乙:我说你甭照顾面子啊!我就爱较真儿,你就捡我不会的那个唱行吗?
甲:没意思了啊!你要这样自找没趣儿。
乙:不不不,我不怕这个啊!你自唱出来我不会,我拜你为师我认了!
甲:那我可来真的了啊?!
乙:你来呀!
甲:听这个!
乙:别含糊,唱!嘁!
甲:(唱)那隋炀帝无道他行事凶啊,杀父夺权理不公。
甲乙:(合唱)他欺娘戏妹把伦理来丧,他鸩兄图嫂把那纲常来扔。

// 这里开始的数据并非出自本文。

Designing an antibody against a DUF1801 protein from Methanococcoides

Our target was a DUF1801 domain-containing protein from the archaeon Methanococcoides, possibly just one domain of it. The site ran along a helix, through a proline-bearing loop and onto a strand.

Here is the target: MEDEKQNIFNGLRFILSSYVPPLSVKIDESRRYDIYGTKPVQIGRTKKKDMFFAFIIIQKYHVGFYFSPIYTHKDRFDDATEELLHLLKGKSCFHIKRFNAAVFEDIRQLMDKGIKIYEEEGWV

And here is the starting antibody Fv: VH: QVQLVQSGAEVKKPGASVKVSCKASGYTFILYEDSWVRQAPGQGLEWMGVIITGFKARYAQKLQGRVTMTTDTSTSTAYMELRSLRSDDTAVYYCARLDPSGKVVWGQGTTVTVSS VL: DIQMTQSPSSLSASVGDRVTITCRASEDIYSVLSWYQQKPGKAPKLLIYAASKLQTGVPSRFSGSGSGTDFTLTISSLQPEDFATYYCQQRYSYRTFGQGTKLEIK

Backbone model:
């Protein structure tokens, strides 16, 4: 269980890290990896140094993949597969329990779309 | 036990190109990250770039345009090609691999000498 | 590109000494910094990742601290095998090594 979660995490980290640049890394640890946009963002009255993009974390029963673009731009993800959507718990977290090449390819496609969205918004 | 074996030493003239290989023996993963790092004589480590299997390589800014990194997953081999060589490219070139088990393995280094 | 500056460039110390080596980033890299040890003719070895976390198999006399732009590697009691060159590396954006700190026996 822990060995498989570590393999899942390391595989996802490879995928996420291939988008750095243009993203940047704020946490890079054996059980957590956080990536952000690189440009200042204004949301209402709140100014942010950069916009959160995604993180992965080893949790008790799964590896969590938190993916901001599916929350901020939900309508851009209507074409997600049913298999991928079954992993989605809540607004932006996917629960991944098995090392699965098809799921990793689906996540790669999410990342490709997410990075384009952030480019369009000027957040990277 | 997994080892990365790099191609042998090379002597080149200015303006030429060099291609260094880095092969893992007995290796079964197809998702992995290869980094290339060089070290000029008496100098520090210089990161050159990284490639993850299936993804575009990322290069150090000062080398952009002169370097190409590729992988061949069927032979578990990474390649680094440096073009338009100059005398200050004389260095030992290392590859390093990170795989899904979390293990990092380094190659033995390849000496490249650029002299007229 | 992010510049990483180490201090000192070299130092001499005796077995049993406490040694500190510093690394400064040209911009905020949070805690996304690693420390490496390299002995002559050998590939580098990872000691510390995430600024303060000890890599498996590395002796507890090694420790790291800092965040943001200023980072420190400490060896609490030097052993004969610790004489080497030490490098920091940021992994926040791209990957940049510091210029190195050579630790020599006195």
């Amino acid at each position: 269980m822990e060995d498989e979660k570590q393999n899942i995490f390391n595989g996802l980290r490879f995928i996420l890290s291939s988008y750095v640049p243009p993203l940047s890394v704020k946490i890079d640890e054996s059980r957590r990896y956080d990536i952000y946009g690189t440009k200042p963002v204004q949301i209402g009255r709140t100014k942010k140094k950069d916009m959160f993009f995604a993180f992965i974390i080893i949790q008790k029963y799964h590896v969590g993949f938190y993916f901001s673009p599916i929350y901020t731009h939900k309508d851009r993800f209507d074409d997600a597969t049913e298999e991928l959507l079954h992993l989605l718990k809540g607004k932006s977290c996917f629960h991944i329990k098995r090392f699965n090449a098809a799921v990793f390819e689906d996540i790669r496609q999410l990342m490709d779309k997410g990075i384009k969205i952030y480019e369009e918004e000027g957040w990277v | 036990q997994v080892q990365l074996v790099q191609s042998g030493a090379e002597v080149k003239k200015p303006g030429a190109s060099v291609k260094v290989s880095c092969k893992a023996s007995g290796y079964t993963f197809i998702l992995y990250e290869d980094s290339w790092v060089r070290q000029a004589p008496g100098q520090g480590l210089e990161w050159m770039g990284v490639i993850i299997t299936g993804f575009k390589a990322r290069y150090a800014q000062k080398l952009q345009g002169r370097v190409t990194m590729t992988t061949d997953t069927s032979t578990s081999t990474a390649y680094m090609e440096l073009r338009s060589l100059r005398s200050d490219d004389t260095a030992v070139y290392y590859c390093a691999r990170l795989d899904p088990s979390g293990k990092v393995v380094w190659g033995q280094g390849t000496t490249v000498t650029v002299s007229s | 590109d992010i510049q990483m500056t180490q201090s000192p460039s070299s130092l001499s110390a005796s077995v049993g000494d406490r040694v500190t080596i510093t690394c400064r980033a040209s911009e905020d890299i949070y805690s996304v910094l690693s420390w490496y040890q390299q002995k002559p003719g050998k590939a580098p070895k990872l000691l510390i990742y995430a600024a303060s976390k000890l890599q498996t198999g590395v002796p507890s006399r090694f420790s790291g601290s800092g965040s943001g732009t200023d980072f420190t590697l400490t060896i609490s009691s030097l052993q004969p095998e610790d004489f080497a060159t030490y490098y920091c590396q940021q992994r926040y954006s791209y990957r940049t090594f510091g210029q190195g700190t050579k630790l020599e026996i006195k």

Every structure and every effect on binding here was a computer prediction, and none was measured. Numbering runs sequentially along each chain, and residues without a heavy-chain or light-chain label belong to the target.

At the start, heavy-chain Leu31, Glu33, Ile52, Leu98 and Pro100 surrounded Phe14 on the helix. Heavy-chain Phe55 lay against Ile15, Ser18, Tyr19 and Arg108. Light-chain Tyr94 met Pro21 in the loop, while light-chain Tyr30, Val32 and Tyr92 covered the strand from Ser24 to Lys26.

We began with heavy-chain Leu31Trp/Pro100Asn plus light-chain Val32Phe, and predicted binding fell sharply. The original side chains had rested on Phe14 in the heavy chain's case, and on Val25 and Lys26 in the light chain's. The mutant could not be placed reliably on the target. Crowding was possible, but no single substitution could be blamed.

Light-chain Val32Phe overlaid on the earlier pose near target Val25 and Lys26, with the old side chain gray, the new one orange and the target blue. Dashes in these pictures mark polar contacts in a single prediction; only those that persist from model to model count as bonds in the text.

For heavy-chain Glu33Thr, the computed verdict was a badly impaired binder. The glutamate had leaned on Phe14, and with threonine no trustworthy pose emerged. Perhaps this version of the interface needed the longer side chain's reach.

有许多老栋梁都辞别了王驾,他们一个个……
乙:行啦,别唱了,停!《秦琼观阵》是这段吗?
甲:噢,想起来了,想起来了,提醒了,想起来了,这段知道吗?吃功夫,后边这个阵呐,什么八卦连环阵……练嘴皮子,平常我拿这个练功,我自个在屋里老唱,他上我那去,他不进屋,他在外边偷听,嘿!挼叶子!嘿!这人厉害!这人脑子好!
乙:你瞧这种人,人家接上来他说是偷听的!
甲:我老唱嘛!
乙:好好好!这算偷听的,这么着,他把你那压箱子底的,从来没唱过,就连说梦话都没哼哼过的那个你来一段!
甲:有的是!
乙:唱啊!
甲:你听这个!
乙:来!
甲:(唱)石崇豪富范丹穷……
甲乙:(合唱)甘罗运早晚太公,彭祖爷寿高颜回命短,六人俱在五行中……
甲:干吗哪?通上电了?!
乙:《太公卖面》,就这段?打有狗那年就有这段!跑这唱来啦!啊?你蒙我是吧?
甲:行!行!唉!你来这个啊?
乙:怎么着?
甲:这么着!
乙:啊?
甲:这回我再唱一段。
乙:你唱你的!
甲:这回我再唱这段你甭说你接下句,你要能说上这名字来!
乙:您瞧这模样!
甲:今儿我……唉……
乙:嘁嘁嘁!
甲:你看着,我就不信……
乙:你甭发狠儿啊!我看出来了,你就这两下子!
甲:哪两下子?
乙:就这两下子!
甲:有的是!你听这个!
乙:你来呀!
甲:有你不会的!
乙:不可能!嘁!
甲:(唱)那庄公啊闲游……
乙:行啦!别唱啦!
甲:什么呀?什么呀?我唱的什么呀?
乙:《劝人方》,这段我会,“庄公闲游出趟城西,瞧见了他人骑马我骑驴”是这段吗?嗯?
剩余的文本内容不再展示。